Now, the report says, miners are looking to capitalize on growing demand for chips known as graphics processing units (GPUs), which are used both in their industry and in artificial intelligence (AI) processing.
Scientific coreOne of the world’s largest bitcoin miners is ‘aggressively pursuing’ AI deals, CEO says Adam Sullivan he told the FT.
“It’s an incredibly important part of the business,” he added.
The company, which has data centers in Georgia, North Carolina and Texas, recently reached a deal last month with AI cloud provider CoreWeave that the companies estimate will generate $4.7 billion in revenue over 12 years.
CoreWeave itself is a former cryptocurrency miner who moved into artificial intelligence and saw its valuation soar to $19 billion in May when it raised $7.5 billion in debt financing.
The FT report points out that AI firms require a lot of power and computing infrastructure, both of which are available to cryptocurrency miners, a better proposition than AI firms building their own high-performance computing (HPC) data centers.

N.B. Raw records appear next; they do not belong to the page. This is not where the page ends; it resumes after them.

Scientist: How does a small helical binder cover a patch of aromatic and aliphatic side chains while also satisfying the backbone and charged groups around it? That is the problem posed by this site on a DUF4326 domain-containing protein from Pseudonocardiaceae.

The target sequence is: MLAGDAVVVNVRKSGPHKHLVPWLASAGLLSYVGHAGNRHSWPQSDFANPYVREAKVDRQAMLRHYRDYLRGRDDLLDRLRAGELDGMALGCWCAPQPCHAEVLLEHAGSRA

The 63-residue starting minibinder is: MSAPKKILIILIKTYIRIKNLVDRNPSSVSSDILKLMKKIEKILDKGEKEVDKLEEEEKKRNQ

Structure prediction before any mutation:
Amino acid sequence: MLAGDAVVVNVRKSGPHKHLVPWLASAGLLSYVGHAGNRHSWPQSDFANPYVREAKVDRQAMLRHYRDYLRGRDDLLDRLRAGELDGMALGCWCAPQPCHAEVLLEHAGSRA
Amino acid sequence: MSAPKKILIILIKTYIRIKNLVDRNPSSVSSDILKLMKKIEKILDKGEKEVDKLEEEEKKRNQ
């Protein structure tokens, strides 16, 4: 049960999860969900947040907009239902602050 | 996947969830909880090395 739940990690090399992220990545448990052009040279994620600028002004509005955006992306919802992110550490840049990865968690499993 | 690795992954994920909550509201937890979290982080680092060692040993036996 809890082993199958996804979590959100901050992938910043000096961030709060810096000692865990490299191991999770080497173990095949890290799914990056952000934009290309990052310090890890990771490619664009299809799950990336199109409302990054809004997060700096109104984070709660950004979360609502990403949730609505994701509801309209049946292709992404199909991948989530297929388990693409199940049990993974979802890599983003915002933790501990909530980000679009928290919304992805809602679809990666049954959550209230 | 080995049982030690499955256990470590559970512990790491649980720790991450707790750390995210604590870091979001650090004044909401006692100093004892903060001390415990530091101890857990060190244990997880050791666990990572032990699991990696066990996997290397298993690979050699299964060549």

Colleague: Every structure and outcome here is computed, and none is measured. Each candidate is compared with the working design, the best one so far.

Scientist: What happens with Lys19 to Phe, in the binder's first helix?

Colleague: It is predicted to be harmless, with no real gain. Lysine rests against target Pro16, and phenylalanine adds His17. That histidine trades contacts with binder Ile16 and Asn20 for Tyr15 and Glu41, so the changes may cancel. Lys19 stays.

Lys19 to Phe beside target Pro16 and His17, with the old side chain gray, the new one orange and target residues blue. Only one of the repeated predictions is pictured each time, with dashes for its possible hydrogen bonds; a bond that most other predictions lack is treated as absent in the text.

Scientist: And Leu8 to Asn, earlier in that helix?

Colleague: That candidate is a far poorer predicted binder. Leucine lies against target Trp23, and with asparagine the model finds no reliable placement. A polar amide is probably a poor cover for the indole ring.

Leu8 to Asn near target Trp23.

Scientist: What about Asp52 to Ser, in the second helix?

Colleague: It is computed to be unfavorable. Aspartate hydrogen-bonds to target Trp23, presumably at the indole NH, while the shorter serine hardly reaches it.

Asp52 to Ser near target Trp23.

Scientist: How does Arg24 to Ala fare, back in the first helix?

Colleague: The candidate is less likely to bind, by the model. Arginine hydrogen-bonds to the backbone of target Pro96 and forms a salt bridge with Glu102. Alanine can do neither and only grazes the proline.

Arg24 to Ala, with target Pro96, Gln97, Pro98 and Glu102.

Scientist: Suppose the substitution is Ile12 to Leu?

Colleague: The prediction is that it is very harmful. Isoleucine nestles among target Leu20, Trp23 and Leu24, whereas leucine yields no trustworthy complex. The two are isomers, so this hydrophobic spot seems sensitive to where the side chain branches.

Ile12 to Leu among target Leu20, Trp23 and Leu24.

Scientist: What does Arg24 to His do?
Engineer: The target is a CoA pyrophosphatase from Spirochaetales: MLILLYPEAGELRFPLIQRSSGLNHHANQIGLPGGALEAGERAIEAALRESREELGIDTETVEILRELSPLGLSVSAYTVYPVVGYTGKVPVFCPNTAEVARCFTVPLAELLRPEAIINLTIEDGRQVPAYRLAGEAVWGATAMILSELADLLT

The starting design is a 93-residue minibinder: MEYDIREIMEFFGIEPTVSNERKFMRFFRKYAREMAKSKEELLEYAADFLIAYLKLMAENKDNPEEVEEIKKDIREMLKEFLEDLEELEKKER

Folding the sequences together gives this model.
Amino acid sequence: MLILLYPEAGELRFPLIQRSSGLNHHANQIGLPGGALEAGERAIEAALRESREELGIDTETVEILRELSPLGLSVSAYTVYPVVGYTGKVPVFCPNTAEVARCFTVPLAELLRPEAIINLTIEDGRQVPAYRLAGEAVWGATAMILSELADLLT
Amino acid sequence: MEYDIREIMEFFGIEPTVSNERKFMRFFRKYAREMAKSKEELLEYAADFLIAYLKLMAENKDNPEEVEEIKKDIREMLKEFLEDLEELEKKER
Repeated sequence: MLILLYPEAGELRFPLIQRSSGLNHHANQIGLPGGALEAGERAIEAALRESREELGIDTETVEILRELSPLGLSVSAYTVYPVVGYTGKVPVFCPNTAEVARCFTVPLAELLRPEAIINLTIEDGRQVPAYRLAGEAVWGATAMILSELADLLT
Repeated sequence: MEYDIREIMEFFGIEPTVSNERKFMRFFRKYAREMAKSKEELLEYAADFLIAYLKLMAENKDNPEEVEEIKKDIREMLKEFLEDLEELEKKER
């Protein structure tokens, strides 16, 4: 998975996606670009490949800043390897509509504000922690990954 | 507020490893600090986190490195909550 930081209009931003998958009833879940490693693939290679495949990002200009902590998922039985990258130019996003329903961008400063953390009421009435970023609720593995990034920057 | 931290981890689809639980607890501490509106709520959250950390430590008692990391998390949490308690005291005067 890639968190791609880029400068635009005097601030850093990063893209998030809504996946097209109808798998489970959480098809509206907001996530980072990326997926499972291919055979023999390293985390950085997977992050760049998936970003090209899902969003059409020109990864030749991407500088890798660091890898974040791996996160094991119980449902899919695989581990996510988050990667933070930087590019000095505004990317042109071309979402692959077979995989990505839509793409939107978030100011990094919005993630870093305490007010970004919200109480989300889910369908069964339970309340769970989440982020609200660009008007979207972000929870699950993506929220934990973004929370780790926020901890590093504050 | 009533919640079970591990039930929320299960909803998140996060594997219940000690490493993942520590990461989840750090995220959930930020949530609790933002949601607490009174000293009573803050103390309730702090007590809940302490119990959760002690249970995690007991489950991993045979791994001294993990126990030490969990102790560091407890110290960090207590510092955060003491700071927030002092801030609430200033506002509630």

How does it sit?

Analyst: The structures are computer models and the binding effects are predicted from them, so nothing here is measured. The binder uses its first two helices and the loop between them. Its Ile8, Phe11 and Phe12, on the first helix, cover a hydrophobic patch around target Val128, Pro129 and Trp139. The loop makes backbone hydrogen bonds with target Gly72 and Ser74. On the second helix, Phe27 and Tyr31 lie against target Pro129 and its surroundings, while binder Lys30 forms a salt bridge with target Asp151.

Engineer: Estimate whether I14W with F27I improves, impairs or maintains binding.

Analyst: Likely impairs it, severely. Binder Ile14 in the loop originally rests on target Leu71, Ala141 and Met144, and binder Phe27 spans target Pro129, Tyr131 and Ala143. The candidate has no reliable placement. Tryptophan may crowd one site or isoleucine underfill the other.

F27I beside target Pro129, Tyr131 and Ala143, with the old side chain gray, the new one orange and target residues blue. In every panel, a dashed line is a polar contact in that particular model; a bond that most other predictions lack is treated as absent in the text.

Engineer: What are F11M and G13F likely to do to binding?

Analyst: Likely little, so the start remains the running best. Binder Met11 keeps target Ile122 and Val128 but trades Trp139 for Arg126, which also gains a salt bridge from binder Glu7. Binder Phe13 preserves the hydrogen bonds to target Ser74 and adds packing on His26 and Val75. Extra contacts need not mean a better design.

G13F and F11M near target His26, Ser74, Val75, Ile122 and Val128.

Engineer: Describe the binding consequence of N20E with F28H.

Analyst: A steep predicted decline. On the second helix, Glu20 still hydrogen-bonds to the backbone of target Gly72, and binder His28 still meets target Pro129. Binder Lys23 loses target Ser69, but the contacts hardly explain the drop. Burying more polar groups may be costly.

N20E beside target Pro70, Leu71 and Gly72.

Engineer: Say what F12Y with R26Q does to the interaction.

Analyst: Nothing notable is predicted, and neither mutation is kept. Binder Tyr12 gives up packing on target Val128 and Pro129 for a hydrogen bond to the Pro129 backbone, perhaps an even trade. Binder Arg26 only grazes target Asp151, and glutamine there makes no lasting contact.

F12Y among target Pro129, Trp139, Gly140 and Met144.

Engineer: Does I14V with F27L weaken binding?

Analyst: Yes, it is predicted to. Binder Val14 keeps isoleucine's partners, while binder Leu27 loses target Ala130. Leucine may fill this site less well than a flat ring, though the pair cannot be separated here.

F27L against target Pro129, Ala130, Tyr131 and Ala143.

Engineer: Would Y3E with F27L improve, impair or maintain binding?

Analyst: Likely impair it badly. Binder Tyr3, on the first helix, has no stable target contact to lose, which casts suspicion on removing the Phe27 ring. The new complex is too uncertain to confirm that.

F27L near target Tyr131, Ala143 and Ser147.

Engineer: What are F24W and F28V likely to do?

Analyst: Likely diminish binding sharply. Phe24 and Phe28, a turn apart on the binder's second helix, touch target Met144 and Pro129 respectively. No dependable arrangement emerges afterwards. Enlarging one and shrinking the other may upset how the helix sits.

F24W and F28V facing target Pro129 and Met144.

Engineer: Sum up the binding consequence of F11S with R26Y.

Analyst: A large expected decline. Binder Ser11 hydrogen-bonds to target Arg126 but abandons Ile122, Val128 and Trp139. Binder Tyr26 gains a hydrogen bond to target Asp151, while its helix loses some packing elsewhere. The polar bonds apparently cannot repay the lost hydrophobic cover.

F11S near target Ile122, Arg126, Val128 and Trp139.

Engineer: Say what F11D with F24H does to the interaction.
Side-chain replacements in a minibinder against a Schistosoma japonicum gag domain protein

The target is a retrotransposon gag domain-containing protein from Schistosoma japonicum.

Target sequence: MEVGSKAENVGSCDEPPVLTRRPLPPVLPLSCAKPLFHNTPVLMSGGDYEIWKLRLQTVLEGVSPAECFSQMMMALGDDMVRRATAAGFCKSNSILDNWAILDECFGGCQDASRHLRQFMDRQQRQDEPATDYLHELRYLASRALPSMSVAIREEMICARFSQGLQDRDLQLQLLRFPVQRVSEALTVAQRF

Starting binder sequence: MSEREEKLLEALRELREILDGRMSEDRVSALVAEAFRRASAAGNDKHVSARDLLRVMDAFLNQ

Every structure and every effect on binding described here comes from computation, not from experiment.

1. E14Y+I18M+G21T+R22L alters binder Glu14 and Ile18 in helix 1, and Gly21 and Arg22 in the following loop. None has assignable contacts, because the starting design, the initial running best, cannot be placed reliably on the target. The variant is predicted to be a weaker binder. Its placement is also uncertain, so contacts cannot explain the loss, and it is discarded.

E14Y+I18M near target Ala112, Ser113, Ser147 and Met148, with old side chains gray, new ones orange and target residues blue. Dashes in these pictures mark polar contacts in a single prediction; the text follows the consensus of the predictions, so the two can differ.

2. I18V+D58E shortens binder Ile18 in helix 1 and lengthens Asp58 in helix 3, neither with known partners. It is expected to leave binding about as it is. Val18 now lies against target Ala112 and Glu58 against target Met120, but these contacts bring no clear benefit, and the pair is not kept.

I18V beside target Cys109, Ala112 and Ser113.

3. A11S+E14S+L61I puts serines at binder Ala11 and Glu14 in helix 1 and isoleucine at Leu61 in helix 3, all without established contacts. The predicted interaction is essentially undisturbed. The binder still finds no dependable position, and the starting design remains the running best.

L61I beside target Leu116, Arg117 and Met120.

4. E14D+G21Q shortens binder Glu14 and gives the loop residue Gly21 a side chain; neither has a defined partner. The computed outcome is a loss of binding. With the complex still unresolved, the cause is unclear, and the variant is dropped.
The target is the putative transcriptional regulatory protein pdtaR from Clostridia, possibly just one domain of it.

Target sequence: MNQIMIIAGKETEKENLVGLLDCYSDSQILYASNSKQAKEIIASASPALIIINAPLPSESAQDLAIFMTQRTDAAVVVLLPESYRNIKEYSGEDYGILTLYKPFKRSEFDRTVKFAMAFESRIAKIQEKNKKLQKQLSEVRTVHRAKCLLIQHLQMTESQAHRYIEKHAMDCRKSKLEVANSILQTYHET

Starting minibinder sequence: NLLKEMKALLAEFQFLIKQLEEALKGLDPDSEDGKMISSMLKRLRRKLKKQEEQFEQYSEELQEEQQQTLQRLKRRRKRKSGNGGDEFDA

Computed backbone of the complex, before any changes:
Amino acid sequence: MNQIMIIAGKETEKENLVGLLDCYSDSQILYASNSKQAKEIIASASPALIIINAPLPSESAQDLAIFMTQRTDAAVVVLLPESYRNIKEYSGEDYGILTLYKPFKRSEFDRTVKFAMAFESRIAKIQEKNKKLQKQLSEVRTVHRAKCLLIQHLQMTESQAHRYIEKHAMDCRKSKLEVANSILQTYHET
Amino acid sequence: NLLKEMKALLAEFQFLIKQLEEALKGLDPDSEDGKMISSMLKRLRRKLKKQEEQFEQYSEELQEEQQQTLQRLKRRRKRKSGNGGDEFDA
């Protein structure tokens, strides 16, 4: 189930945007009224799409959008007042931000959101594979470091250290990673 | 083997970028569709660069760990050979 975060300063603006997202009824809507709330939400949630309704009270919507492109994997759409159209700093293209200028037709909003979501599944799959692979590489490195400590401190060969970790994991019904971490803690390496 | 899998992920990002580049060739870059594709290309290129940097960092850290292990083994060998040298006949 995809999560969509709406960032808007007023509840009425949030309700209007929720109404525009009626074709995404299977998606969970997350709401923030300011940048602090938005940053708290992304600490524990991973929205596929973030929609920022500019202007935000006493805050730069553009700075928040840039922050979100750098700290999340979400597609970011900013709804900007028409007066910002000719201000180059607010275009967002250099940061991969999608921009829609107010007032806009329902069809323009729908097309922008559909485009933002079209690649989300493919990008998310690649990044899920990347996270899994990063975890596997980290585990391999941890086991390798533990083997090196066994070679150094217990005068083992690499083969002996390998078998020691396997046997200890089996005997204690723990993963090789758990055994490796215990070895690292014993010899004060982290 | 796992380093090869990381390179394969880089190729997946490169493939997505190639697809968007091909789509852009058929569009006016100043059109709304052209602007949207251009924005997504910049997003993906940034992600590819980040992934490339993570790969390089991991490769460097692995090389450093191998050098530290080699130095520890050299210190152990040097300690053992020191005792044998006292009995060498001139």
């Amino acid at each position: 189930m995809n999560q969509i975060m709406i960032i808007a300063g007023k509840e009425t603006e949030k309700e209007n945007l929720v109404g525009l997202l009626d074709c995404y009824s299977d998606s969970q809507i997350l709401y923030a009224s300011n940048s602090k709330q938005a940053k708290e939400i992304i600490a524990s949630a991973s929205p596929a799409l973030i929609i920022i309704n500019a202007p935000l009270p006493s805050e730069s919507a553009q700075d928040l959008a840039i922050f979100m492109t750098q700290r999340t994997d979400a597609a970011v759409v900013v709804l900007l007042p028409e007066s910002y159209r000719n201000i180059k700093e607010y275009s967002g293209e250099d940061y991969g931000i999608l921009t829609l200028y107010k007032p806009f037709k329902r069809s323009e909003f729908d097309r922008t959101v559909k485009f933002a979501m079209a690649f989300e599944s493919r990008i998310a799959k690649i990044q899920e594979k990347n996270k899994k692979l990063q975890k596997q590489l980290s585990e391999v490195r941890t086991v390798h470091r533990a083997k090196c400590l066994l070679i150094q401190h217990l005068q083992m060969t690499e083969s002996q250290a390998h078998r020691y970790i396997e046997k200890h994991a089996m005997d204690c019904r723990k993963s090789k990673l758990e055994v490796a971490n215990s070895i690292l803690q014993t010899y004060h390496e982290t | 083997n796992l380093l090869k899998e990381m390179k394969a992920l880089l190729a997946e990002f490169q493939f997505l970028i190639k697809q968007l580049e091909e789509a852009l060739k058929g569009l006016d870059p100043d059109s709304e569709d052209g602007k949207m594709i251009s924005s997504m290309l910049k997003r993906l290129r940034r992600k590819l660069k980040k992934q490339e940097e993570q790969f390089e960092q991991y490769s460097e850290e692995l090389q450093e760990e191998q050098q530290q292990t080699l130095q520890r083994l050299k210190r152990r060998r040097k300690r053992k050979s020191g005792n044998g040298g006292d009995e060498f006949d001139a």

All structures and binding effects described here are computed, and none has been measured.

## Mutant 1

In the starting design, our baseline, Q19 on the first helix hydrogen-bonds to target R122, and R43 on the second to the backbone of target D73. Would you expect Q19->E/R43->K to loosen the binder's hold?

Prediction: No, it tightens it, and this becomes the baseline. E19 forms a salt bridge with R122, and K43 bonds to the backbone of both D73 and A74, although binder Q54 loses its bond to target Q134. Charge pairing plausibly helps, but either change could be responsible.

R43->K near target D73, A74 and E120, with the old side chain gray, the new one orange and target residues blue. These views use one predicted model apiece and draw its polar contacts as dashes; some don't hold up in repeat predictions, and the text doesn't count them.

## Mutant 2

(Big tech companies like Google and Microsoft are still spending billions on AI data centers. And as PYMNTS argued in April, they will likely do their part, too own AI chips)
“It [normally] “It takes 3-5 years to build an HPC-grade data center from scratch,” JP Morgan analysts wrote in a recent note, according to the FT. They added that this timeline has been further extended by the growing demand for AI.
An analysis conducted earlier this year by the Energy Information Agency (EIA) estimated that large-scale cryptocurrency operations in the United States consume more than 2% of America’s electricity, roughly equivalent to adding another state to the national electricity grid.
Meanwhile, in January, the International Energy Agency (IEA) released projections for global energy consumption over the next two years, including estimates for electricity use by data centers, cryptocurrencies, and artificial intelligence.
The IEA said that, combined, this use was equivalent to nearly 2% of global energy demand in 2022 and that this demand could double by 2026. This would be nearly the same amount of electricity used by Japan.